New Zealand still  rate Australia's strength
The All Blacks feel Australia are as strong as ever despite stumble

AUCKLAND, 13 Oct. - The All Blacks believe the Wallabies are still a threat at RWC 2011, despite Australia's loss to Ireland in the pool stage.

"They're still the quality outfit that they've always been. They had one stumble but they're looking just as strong as they ever were," said number 8 Victor Vito.

As New Zealand prepare to take on their trans-Tasman rivals in Sunday's semi-final, they will do anything to stop Australia from becoming the first team to win a World Cup after losing a match in the pool phase.

"I hope we can do the business," said former Australian rugby league player turned New Zealand centre  Sonny Bill Williams.

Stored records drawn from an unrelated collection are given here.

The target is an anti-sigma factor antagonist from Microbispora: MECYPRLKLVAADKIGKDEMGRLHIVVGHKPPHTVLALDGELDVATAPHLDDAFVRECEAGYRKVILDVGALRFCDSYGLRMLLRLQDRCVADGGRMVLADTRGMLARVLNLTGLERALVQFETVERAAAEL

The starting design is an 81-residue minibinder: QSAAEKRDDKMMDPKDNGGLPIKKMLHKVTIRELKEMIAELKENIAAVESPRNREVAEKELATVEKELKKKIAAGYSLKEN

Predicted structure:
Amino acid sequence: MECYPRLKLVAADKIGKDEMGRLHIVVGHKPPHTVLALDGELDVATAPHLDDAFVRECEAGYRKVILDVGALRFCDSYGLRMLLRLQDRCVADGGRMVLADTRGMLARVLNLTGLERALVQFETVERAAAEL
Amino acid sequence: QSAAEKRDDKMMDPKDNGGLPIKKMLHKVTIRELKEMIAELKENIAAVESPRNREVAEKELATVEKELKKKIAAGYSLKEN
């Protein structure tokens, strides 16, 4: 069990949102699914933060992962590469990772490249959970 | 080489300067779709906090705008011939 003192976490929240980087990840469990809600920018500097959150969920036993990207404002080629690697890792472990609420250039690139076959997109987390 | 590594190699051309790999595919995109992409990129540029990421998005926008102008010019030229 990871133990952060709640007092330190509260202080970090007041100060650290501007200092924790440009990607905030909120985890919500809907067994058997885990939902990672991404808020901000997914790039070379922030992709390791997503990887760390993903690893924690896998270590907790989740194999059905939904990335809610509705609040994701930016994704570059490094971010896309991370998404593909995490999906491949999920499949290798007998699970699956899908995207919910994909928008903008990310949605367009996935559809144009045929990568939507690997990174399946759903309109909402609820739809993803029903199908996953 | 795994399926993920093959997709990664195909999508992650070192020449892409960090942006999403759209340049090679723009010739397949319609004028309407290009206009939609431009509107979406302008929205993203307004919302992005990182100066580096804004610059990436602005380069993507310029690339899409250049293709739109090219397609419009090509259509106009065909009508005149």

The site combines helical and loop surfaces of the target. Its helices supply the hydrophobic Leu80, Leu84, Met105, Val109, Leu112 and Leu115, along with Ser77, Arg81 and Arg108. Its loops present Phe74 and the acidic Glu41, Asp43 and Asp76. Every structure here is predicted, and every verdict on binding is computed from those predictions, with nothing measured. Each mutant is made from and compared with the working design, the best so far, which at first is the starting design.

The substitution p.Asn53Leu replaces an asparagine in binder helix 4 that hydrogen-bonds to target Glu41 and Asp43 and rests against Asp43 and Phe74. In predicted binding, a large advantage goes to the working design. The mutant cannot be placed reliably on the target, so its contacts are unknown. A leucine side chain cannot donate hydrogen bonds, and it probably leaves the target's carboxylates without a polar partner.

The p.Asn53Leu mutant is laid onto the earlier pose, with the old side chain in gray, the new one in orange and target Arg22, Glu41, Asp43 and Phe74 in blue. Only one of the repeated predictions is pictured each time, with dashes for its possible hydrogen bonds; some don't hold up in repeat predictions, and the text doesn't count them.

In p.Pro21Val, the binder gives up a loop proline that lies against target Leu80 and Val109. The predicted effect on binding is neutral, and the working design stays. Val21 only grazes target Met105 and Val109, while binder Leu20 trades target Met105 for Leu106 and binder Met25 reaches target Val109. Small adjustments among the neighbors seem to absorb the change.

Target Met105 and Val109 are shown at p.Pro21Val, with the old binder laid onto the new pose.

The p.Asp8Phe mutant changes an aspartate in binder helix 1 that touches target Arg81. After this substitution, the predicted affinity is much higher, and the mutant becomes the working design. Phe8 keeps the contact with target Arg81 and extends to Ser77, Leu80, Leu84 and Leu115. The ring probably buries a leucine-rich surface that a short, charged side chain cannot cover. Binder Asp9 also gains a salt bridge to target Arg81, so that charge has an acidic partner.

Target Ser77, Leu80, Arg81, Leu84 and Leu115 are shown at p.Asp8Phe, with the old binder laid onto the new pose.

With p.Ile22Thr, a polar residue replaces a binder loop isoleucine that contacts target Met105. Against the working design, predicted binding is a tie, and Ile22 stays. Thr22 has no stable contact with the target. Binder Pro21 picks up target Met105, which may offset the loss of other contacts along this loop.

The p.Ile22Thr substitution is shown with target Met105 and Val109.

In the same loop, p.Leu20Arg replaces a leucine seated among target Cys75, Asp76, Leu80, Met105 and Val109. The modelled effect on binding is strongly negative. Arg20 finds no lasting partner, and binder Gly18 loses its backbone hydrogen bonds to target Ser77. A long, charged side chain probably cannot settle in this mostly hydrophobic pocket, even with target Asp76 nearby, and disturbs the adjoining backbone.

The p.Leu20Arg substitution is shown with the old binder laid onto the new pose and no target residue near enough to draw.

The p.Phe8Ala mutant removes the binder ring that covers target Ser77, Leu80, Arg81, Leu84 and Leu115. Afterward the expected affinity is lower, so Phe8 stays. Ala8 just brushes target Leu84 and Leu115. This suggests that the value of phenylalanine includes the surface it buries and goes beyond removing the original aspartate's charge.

"They're a tough side and I think they're coming into form at the right time, but I think we haven't played our best footy as well, so it's going to be a really good match."

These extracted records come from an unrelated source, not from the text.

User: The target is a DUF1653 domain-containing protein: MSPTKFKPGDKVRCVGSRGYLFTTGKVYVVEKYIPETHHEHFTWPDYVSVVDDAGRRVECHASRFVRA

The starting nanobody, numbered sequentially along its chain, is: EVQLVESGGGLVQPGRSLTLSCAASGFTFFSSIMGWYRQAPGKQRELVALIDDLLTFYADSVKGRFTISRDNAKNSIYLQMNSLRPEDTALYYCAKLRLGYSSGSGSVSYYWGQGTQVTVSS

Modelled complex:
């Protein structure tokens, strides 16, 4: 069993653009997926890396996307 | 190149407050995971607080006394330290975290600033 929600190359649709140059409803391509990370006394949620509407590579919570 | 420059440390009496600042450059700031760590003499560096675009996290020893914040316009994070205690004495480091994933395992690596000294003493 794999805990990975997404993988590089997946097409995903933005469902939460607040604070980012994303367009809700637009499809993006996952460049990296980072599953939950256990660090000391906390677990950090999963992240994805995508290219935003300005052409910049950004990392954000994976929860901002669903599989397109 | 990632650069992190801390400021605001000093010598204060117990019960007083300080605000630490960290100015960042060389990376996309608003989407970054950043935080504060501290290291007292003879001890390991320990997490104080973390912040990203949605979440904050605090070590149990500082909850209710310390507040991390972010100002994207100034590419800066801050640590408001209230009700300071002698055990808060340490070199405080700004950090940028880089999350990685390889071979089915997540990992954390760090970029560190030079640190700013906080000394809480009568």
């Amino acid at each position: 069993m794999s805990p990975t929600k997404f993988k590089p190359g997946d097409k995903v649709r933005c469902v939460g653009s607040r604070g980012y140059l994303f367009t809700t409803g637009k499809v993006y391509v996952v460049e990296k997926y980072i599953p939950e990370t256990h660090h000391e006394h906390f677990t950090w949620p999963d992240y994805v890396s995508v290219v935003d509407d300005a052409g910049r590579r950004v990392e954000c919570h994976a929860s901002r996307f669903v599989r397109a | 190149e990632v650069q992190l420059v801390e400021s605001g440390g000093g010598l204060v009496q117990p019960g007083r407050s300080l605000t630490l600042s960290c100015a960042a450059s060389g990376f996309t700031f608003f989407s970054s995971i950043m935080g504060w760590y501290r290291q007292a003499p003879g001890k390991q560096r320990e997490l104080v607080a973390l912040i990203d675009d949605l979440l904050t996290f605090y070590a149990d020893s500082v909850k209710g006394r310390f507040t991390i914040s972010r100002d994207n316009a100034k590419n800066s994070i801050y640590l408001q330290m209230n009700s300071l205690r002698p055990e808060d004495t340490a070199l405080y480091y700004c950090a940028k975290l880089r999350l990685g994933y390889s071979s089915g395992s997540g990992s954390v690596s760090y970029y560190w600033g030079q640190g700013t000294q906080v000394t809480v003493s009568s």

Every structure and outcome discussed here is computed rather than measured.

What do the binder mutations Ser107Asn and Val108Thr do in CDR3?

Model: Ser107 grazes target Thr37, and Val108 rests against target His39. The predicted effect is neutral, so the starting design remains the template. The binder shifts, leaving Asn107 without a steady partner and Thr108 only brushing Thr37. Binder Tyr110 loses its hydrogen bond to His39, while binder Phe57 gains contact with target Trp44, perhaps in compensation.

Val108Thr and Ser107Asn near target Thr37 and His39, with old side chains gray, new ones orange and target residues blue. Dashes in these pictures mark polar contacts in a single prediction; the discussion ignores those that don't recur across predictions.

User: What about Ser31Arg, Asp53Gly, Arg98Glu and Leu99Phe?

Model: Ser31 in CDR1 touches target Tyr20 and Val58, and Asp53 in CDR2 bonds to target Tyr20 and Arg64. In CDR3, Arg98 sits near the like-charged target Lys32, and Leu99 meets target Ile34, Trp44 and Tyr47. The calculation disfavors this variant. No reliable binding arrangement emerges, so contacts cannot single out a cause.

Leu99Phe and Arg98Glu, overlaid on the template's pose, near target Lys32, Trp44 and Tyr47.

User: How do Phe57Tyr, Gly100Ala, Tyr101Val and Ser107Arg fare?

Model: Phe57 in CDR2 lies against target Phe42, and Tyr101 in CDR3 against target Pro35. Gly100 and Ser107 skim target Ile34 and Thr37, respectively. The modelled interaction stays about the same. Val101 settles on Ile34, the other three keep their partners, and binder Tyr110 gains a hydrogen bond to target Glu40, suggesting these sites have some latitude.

The All Blacks have put this year's Tri Nations loss to Australia behind them, saying winning the Webb Ellis Cup is more of a priority than exacting revenge.

Learning from loss

"We take learnings from it, but it certainly isn't the only motivating factor. There are other things that are pretty obvious that are motivating us more," said scrum half Andy Ellis.

The rivalry between the two nations is no secret in the southern hemisphere, but at an All Blacks press conference on Wednesday the players were asked to describe it for the benefit of northern hemisphere observers.

"We love getting one over them. We're a smaller country than them so it makes it even sweeter when we do," said Ellis.

"It's cheeky, it's fun and both countries love getting the wood over each other," said veteran forward Brad Thorn.

Historically Eden Park has not been good to Australia. The Wallabies have beaten the All Blacks just four times there, the last win coming in 1986. But just as Australia refuse to see it as a hoodoo, New Zealand don't see it as an advantage.

"The history and what's gone before means nothing, it's knockout rugby so the winner takes all," said forward Sam Whitelock.

"As we prepare, we take a little bit of comfort knowing we're on our home patch. But it's a semi-final, both teams are going to be firing," said flanker Jerome Kaino.